If immediate patching is not feasible, organizations must implement robust input validation within their own codebases. Any application programmatically calling vite-plus/binding must ensure that user-supplied version strings are validated against a strict semver regular expression. Utilizing a dedicated validation library like the semver npm package prevents traversal strings from reaching the vulnerable function.
Detection strategies should focus on both application behavior and filesystem integrity. Security teams should monitor application logs for unusual programmatic calls to the vite-plus bindings. Inputs containing encoded or plaintext traversal sequences, such as ../ or %2e%2e%2f, indicate potential exploitation attempts.
File integrity monitoring (FIM) solutions can detect the secondary artifacts of exploitation. Analysts should configure alerts for unexpected directory creation, deletion, or file writes originating from the Node.js process.

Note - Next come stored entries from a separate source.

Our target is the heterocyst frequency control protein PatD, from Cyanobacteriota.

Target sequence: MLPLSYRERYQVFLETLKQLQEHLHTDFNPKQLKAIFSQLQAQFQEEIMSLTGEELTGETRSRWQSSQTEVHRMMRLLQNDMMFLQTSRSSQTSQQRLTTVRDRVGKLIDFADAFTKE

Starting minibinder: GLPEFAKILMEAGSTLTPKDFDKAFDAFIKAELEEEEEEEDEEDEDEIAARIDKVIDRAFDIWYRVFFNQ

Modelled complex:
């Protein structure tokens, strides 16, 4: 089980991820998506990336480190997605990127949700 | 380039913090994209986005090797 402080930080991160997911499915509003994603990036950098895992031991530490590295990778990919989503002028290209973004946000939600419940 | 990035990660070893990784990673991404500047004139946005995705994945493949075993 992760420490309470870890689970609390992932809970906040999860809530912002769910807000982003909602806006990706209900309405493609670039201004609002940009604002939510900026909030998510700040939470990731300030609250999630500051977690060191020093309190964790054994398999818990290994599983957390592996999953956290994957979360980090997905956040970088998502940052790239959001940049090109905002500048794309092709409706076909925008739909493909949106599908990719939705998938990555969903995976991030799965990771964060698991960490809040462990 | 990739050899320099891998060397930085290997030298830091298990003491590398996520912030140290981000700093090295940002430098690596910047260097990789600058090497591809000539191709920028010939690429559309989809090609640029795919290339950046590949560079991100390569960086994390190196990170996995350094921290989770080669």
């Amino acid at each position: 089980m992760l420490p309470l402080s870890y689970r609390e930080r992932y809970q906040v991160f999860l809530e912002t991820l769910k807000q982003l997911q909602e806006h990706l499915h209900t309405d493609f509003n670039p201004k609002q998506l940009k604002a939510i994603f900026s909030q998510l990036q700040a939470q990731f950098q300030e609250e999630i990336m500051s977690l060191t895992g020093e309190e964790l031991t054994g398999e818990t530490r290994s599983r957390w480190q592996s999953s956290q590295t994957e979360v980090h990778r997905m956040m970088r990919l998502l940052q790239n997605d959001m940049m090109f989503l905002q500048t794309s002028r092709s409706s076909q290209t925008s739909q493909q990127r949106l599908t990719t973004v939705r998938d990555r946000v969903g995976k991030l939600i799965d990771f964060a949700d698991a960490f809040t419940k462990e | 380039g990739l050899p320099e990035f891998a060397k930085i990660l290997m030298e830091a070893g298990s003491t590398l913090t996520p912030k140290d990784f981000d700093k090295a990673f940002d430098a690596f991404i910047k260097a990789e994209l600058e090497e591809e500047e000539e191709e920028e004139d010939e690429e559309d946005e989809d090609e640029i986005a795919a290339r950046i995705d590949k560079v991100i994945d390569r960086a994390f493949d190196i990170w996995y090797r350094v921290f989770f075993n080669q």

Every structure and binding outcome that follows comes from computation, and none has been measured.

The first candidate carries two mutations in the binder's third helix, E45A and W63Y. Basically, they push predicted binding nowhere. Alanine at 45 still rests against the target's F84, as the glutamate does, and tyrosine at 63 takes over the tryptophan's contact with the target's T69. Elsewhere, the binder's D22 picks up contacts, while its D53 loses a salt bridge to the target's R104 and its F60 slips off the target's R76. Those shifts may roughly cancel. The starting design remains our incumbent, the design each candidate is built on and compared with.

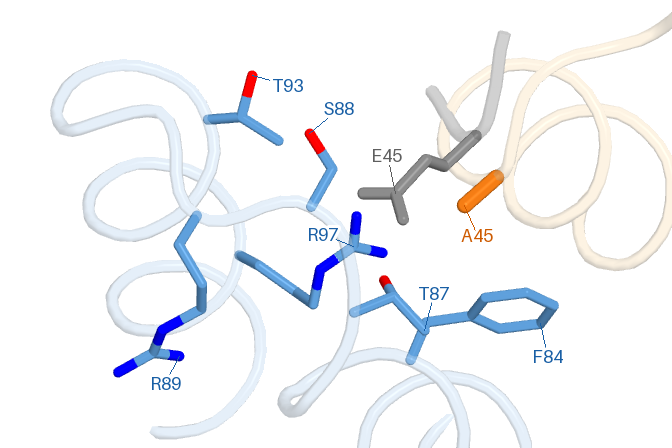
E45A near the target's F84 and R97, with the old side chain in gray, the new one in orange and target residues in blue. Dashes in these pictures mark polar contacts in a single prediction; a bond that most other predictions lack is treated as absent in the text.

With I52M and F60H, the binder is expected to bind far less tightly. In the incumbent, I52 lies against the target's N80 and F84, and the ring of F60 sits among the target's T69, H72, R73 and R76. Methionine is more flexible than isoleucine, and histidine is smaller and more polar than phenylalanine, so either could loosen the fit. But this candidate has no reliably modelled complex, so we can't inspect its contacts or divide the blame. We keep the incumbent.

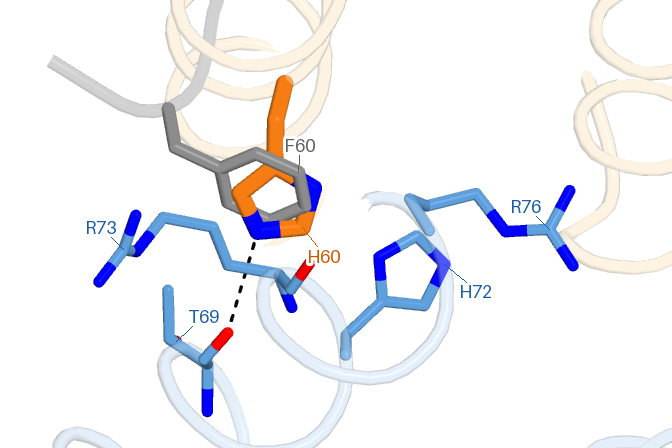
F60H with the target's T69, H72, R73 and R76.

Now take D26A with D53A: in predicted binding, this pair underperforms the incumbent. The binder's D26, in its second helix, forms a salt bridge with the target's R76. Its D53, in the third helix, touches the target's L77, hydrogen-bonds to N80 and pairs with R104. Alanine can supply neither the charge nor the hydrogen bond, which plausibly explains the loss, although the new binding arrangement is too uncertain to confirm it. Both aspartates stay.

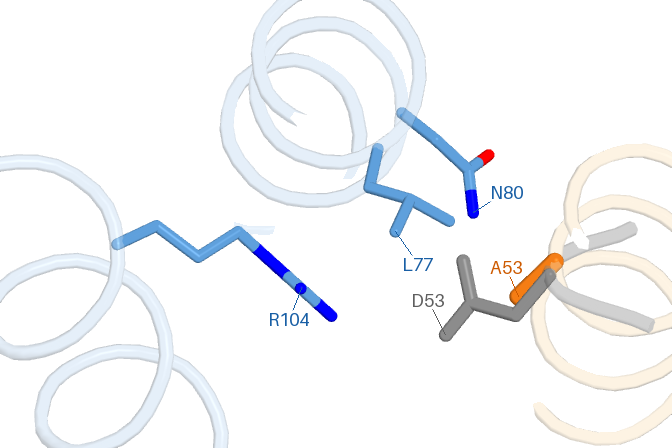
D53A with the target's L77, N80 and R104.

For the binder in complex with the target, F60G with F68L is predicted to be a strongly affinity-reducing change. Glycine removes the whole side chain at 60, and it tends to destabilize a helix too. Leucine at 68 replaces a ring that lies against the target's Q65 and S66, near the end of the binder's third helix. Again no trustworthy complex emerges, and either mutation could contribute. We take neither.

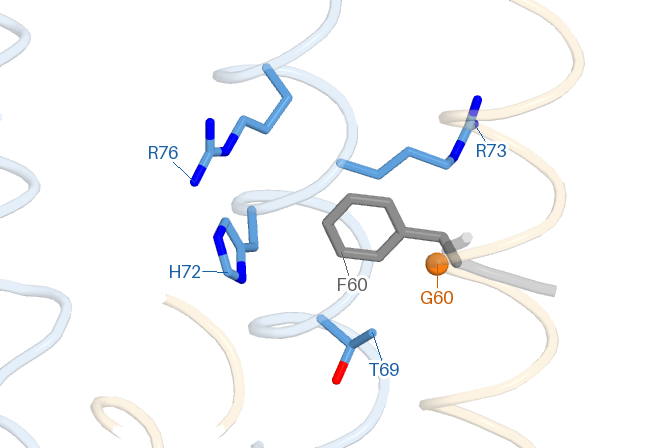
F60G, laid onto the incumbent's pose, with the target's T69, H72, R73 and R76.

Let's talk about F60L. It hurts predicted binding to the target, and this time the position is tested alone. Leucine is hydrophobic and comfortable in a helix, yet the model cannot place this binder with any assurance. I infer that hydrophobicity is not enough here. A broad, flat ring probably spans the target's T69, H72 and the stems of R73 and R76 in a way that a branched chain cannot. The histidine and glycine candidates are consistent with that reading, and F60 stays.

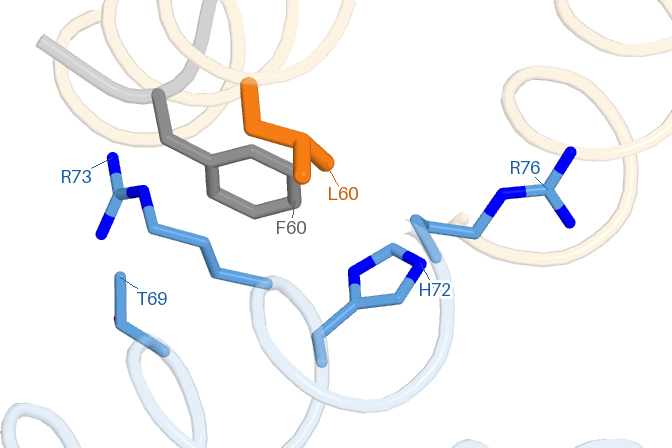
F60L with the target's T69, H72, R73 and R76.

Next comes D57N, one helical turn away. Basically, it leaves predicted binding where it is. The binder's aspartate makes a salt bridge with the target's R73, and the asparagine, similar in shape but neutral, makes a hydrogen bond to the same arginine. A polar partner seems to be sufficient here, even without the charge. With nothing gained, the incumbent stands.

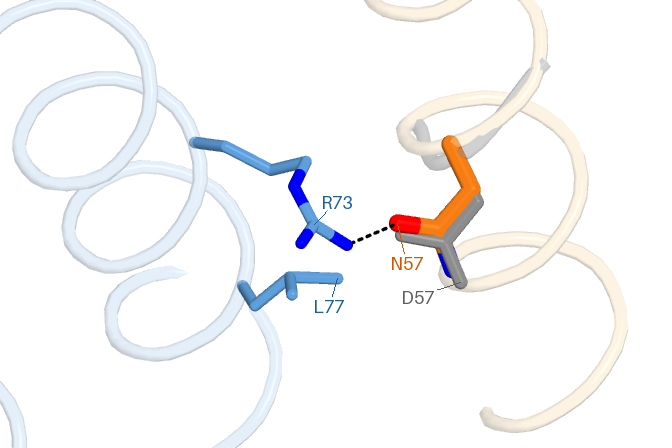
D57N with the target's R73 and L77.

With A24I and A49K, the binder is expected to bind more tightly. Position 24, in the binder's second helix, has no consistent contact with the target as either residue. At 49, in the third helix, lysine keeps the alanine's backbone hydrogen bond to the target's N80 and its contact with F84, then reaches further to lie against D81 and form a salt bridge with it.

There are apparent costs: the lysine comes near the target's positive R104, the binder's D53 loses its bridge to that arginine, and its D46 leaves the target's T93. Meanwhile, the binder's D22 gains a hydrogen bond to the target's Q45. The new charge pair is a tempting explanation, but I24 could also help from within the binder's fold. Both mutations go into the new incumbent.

Suspicious activity targeting sensitive system directories or binary paths outside the expected VP_HOME environment requires immediate investigation.
CVSS:4.0/AV:L/AC:L/AT:N/PR:N/UI:N/VC:N/VI:H/VA:H/SC:N/SI:H/SA:H| Product | Affected Versions | Fixed Version |
|---|---|---|
vite-plus voidzero-dev | >= 0, < 0.1.17 | 0.1.17 |
| Attribute | Detail |
|---|---|
| Vulnerability ID | GHSA-33R3-4WHC-44C2 |
| CWE ID | CWE-22 |
| CVSS v4.0 Score | 8.6 |
| Attack Vector | Local |
| Impact | High Integrity, High Availability |
| Exploit Status | PoC Available |
| Affected Component | vite-plus/binding |
The software uses external input to construct a pathname that is intended to identify a file or directory that is located underneath a restricted parent directory, but the software does not properly neutralize special elements within the pathname that can cause the pathname to resolve to a location that is outside of the restricted directory.